The set of intersections of the diffracted rays and the image plane forms a set of points, called a spot diagram. In Figure 8-1, several simple spot diagrams are shown; their horizontal axes are in the plane of dispersion (the tangential plane), and their vertical axes are in the sagittal plane. In (a) an uncorrected (out-of-focus) image is shown; (b) shows good tangential focusing, and (c) shows virtually point-like imaging.
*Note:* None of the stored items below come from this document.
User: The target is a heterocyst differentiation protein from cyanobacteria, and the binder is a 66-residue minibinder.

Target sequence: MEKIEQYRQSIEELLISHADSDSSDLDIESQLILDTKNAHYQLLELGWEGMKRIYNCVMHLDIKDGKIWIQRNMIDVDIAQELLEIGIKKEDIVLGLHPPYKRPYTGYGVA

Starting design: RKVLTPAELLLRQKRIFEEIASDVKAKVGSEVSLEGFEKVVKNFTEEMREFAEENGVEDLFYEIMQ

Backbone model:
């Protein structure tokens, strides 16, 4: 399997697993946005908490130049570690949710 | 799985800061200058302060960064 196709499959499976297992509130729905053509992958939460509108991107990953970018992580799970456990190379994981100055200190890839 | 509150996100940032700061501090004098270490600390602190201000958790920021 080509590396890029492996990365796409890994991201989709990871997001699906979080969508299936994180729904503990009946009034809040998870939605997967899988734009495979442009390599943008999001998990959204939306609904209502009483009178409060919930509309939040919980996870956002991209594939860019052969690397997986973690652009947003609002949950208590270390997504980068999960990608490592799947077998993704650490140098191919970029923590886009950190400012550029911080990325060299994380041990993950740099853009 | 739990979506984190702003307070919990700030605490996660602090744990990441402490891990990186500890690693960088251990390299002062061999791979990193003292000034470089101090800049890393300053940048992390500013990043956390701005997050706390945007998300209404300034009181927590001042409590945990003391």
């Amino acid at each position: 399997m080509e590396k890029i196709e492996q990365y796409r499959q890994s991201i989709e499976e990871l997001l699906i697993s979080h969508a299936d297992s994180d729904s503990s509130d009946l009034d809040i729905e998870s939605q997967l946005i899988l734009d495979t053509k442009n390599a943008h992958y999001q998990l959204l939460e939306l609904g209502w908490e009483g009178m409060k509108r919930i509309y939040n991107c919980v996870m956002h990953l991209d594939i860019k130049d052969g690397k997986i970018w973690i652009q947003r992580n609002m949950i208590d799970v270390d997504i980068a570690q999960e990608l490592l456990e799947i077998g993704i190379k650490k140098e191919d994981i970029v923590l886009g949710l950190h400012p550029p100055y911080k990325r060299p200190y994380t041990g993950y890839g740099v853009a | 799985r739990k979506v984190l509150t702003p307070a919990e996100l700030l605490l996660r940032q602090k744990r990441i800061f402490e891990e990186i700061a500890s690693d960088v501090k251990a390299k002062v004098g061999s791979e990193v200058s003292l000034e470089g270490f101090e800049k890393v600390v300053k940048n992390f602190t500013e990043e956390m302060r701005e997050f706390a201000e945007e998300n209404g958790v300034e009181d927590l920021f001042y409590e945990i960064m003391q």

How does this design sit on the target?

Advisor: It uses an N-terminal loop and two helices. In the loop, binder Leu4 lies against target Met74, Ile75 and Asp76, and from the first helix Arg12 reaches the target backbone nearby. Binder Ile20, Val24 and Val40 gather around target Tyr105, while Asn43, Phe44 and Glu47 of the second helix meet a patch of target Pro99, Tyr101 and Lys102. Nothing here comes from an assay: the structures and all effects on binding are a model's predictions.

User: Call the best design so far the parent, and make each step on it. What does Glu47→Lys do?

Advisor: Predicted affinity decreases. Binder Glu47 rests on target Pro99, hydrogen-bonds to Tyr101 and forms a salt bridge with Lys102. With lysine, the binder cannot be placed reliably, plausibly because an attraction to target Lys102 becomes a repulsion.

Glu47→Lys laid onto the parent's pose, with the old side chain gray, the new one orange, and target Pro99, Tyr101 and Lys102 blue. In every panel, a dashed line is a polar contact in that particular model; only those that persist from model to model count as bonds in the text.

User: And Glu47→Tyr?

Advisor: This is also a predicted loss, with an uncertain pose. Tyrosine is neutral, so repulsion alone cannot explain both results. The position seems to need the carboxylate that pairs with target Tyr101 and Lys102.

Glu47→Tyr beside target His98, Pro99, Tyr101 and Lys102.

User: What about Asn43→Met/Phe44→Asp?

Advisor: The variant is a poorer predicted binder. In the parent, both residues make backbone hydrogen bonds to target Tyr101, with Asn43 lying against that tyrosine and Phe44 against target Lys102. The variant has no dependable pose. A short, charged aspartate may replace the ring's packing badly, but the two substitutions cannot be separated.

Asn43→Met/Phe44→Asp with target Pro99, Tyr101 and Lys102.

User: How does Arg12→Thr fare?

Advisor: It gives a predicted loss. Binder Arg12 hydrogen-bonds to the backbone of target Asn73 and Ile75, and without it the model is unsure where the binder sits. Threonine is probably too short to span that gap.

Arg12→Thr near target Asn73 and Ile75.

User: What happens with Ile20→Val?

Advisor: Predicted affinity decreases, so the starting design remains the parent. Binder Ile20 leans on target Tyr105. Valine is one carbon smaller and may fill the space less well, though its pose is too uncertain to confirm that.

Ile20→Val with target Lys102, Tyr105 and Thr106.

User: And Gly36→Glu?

All three of these images are simplistic in that they ignore the effects of line curvature as well as higher-order aberrations (such as coma and spherical aberration), which render typical spot diagrams asymmetric, as in (d).

A straightforward method of evaluating the imaging properties of a spectrometer at a given wavelength is to measure the tangential and sagittal extent of an image (often called the width w' and height h' of the image, respectively).

Geometric raytracing provides spot diagrams in good agreement with observed spectrometer images, except for well-focused images, in which the wave nature of light dictates a minimum size for the image. Even if the image of a point object is completely without aberrations, it is not a point image, due to the diffraction effects of the pupil (which is usually the perimeter of the grating). The minimal image size, called the diffraction limit, can be estimated for a given wavelength by the diameter a of the Airy disk for a mirror in the same geometry:

α = 2.44λƒ/no_OUTPUT = 2.44λ (r'λ/Wcosβ) (8-1)

Here ƒ/no_OUTPUT is the output focal ratio, r'(λ) is the focal distance for this wavelength, and W is the width of the grating. Results from raytrace analyses that use the laws of geometrical optics only should not be considered valid if the dimensions of the image are found to be near or below the diffraction limit calculated from Eq. (8-1).

A fundamental problem with geometric raytracing procedures (other than that they ignore the variations in energy density throughout a crosssection of the diffracted beam and the diffraction efficiency of the grating) is its ignorance of the effect that the size and shape of the exit aperture has on the measured resolution of the instrument.

An alternative to merely measuring the extent of a spectral image is to compute its linespread function, which is the convolution of the (monochromatic) image of the entrance slit with the exit aperture (the exit slit in a monochromator, or a detector element in a spectrograph). A close physical equivalent is obtained by scanning the monochromatic image by moving the exit aperture past it in the image plane and recording the light intensity passing through the slit as a function of position in this plane.

The linespread calculation thus described accounts for the effect that the entrance and exit slit dimensions have on the resolution of the grating system.